-------- Data provided --------
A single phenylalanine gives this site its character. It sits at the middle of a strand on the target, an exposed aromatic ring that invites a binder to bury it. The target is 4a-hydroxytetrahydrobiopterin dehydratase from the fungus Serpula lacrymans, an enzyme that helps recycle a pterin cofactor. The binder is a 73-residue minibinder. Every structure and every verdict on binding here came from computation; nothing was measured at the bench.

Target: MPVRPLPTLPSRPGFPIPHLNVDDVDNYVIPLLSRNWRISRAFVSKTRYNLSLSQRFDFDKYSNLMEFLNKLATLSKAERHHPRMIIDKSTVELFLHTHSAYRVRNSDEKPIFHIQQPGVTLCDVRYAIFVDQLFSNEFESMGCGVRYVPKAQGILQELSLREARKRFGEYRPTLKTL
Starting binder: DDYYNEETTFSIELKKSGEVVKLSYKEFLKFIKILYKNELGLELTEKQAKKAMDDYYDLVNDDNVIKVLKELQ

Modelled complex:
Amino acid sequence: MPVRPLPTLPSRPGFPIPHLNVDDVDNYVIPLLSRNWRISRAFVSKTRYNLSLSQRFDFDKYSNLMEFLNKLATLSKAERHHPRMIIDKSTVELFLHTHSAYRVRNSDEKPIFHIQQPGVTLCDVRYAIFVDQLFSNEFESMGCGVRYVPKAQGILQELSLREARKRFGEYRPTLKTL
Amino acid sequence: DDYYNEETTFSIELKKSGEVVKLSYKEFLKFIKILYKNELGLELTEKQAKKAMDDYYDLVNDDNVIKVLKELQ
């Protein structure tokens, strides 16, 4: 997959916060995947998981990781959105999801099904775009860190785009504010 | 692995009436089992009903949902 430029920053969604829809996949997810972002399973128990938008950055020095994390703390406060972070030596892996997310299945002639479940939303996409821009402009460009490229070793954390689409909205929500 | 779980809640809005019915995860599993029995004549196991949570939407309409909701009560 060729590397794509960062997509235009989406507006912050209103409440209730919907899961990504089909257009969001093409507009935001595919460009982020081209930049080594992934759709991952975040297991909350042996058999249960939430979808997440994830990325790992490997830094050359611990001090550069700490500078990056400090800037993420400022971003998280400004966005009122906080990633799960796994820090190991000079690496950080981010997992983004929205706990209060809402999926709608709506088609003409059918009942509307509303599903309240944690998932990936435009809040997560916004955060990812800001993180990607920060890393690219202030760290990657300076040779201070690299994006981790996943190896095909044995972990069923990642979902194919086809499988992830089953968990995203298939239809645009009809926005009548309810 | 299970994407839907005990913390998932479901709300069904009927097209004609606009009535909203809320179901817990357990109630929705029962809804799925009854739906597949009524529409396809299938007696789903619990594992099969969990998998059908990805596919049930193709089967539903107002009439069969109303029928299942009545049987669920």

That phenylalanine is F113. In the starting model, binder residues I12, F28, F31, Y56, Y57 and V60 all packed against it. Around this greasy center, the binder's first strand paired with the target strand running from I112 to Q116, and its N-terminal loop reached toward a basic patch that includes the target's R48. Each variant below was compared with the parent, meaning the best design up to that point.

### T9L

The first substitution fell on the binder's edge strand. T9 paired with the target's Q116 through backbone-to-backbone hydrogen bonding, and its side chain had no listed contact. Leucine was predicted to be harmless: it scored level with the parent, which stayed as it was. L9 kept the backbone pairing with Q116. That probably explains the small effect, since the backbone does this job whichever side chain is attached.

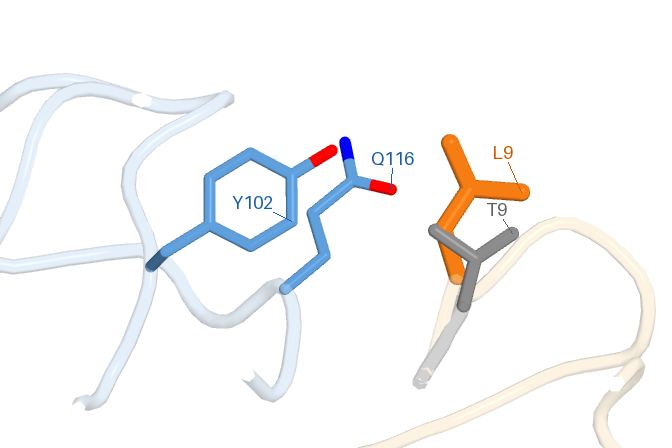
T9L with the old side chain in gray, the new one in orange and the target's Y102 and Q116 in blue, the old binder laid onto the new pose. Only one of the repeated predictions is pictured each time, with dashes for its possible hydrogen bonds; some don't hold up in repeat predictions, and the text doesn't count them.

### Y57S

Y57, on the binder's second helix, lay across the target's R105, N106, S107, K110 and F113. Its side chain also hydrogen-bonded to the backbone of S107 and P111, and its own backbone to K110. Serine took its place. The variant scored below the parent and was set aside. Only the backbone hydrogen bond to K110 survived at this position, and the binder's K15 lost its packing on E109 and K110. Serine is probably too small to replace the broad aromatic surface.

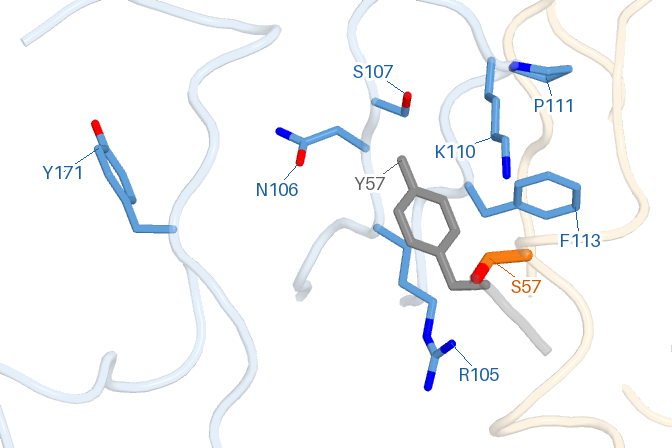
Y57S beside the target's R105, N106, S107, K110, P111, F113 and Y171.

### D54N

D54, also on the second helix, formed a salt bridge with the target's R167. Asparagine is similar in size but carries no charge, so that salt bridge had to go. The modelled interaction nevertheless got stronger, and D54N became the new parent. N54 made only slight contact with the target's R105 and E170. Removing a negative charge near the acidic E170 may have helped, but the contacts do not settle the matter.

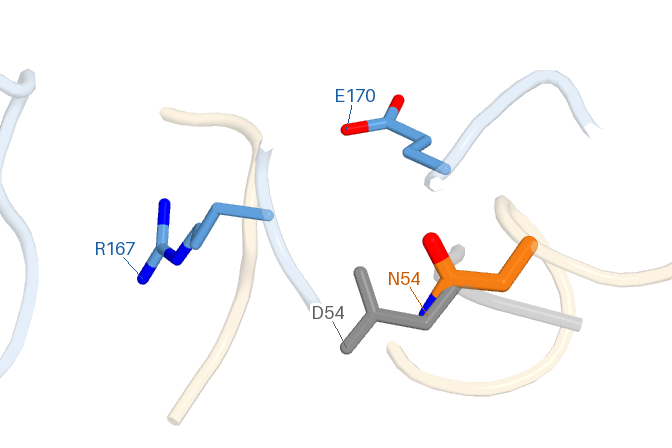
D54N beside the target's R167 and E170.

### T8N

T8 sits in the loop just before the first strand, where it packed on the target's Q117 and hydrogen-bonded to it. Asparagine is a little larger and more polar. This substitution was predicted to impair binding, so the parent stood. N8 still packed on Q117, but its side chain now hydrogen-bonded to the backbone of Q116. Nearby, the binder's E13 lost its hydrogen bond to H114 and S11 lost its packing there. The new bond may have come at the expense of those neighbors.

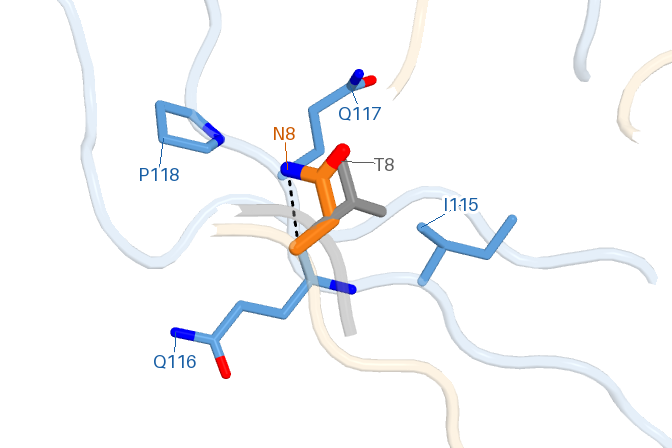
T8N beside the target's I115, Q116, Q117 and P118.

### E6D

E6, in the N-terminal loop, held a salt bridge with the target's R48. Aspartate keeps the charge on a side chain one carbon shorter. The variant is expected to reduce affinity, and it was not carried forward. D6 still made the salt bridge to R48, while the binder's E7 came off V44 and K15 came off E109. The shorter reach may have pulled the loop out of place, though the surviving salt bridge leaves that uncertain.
--------
→ **Prompt**: Pictures excluded, quote all the data above exactly.

→ **Expected answer**:
A single phenylalanine gives this site its character. It sits at the middle of a strand on the target, an exposed aromatic ring that invites a binder to bury it. The target is 4a-hydroxytetrahydrobiopterin dehydratase from the fungus Serpula lacrymans, an enzyme that helps recycle a pterin cofactor. The binder is a 73-residue minibinder. Every structure and every verdict on binding here came from computation; nothing was measured at the bench.

Target: MPVRPLPTLPSRPGFPIPHLNVDDVDNYVIPLLSRNWRISRAFVSKTRYNLSLSQRFDFDKYSNLMEFLNKLATLSKAERHHPRMIIDKSTVELFLHTHSAYRVRNSDEKPIFHIQQPGVTLCDVRYAIFVDQLFSNEFESMGCGVRYVPKAQGILQELSLREARKRFGEYRPTLKTL
Starting binder: DDYYNEETTFSIELKKSGEVVKLSYKEFLKFIKILYKNELGLELTEKQAKKAMDDYYDLVNDDNVIKVLKELQ

Modelled complex:
Amino acid sequence: MPVRPLPTLPSRPGFPIPHLNVDDVDNYVIPLLSRNWRISRAFVSKTRYNLSLSQRFDFDKYSNLMEFLNKLATLSKAERHHPRMIIDKSTVELFLHTHSAYRVRNSDEKPIFHIQQPGVTLCDVRYAIFVDQLFSNEFESMGCGVRYVPKAQGILQELSLREARKRFGEYRPTLKTL
Amino acid sequence: DDYYNEETTFSIELKKSGEVVKLSYKEFLKFIKILYKNELGLELTEKQAKKAMDDYYDLVNDDNVIKVLKELQ
């Protein structure tokens, strides 16, 4: 997959916060995947998981990781959105999801099904775009860190785009504010 | 692995009436089992009903949902 430029920053969604829809996949997810972002399973128990938008950055020095994390703390406060972070030596892996997310299945002639479940939303996409821009402009460009490229070793954390689409909205929500 | 779980809640809005019915995860599993029995004549196991949570939407309409909701009560 060729590397794509960062997509235009989406507006912050209103409440209730919907899961990504089909257009969001093409507009935001595919460009982020081209930049080594992934759709991952975040297991909350042996058999249960939430979808997440994830990325790992490997830094050359611990001090550069700490500078990056400090800037993420400022971003998280400004966005009122906080990633799960796994820090190991000079690496950080981010997992983004929205706990209060809402999926709608709506088609003409059918009942509307509303599903309240944690998932990936435009809040997560916004955060990812800001993180990607920060890393690219202030760290990657300076040779201070690299994006981790996943190896095909044995972990069923990642979902194919086809499988992830089953968990995203298939239809645009009809926005009548309810 | 299970994407839907005990913390998932479901709300069904009927097209004609606009009535909203809320179901817990357990109630929705029962809804799925009854739906597949009524529409396809299938007696789903619990594992099969969990998998059908990805596919049930193709089967539903107002009439069969109303029928299942009545049987669920």

That phenylalanine is F113. In the starting model, binder residues I12, F28, F31, Y56, Y57 and V60 all packed against it. Around this greasy center, the binder's first strand paired with the target strand running from I112 to Q116, and its N-terminal loop reached toward a basic patch that includes the target's R48. Each variant below was compared with the parent, meaning the best design up to that point.

### T9L

The first substitution fell on the binder's edge strand. T9 paired with the target's Q116 through backbone-to-backbone hydrogen bonding, and its side chain had no listed contact. Leucine was predicted to be harmless: it scored level with the parent, which stayed as it was. L9 kept the backbone pairing with Q116. That probably explains the small effect, since the backbone does this job whichever side chain is attached.

T9L with the old side chain in gray, the new one in orange and the target's Y102 and Q116 in blue, the old binder laid onto the new pose. Only one of the repeated predictions is pictured each time, with dashes for its possible hydrogen bonds; some don't hold up in repeat predictions, and the text doesn't count them.

### Y57S

Y57, on the binder's second helix, lay across the target's R105, N106, S107, K110 and F113. Its side chain also hydrogen-bonded to the backbone of S107 and P111, and its own backbone to K110. Serine took its place. The variant scored below the parent and was set aside. Only the backbone hydrogen bond to K110 survived at this position, and the binder's K15 lost its packing on E109 and K110. Serine is probably too small to replace the broad aromatic surface.

Y57S beside the target's R105, N106, S107, K110, P111, F113 and Y171.

### D54N

D54, also on the second helix, formed a salt bridge with the target's R167. Asparagine is similar in size but carries no charge, so that salt bridge had to go. The modelled interaction nevertheless got stronger, and D54N became the new parent. N54 made only slight contact with the target's R105 and E170. Removing a negative charge near the acidic E170 may have helped, but the contacts do not settle the matter.

D54N beside the target's R167 and E170.

### T8N

T8 sits in the loop just before the first strand, where it packed on the target's Q117 and hydrogen-bonded to it. Asparagine is a little larger and more polar. This substitution was predicted to impair binding, so the parent stood. N8 still packed on Q117, but its side chain now hydrogen-bonded to the backbone of Q116. Nearby, the binder's E13 lost its hydrogen bond to H114 and S11 lost its packing there. The new bond may have come at the expense of those neighbors.

T8N beside the target's I115, Q116, Q117 and P118.

### E6D

E6, in the N-terminal loop, held a salt bridge with the target's R48. Aspartate keeps the charge on a side chain one carbon shorter. The variant is expected to reduce affinity, and it was not carried forward. D6 still made the salt bridge to R48, while the binder's E7 came off V44 and K15 came off E109. The shorter reach may have pulled the loop out of place, though the surviving salt bridge leaves that uncertain.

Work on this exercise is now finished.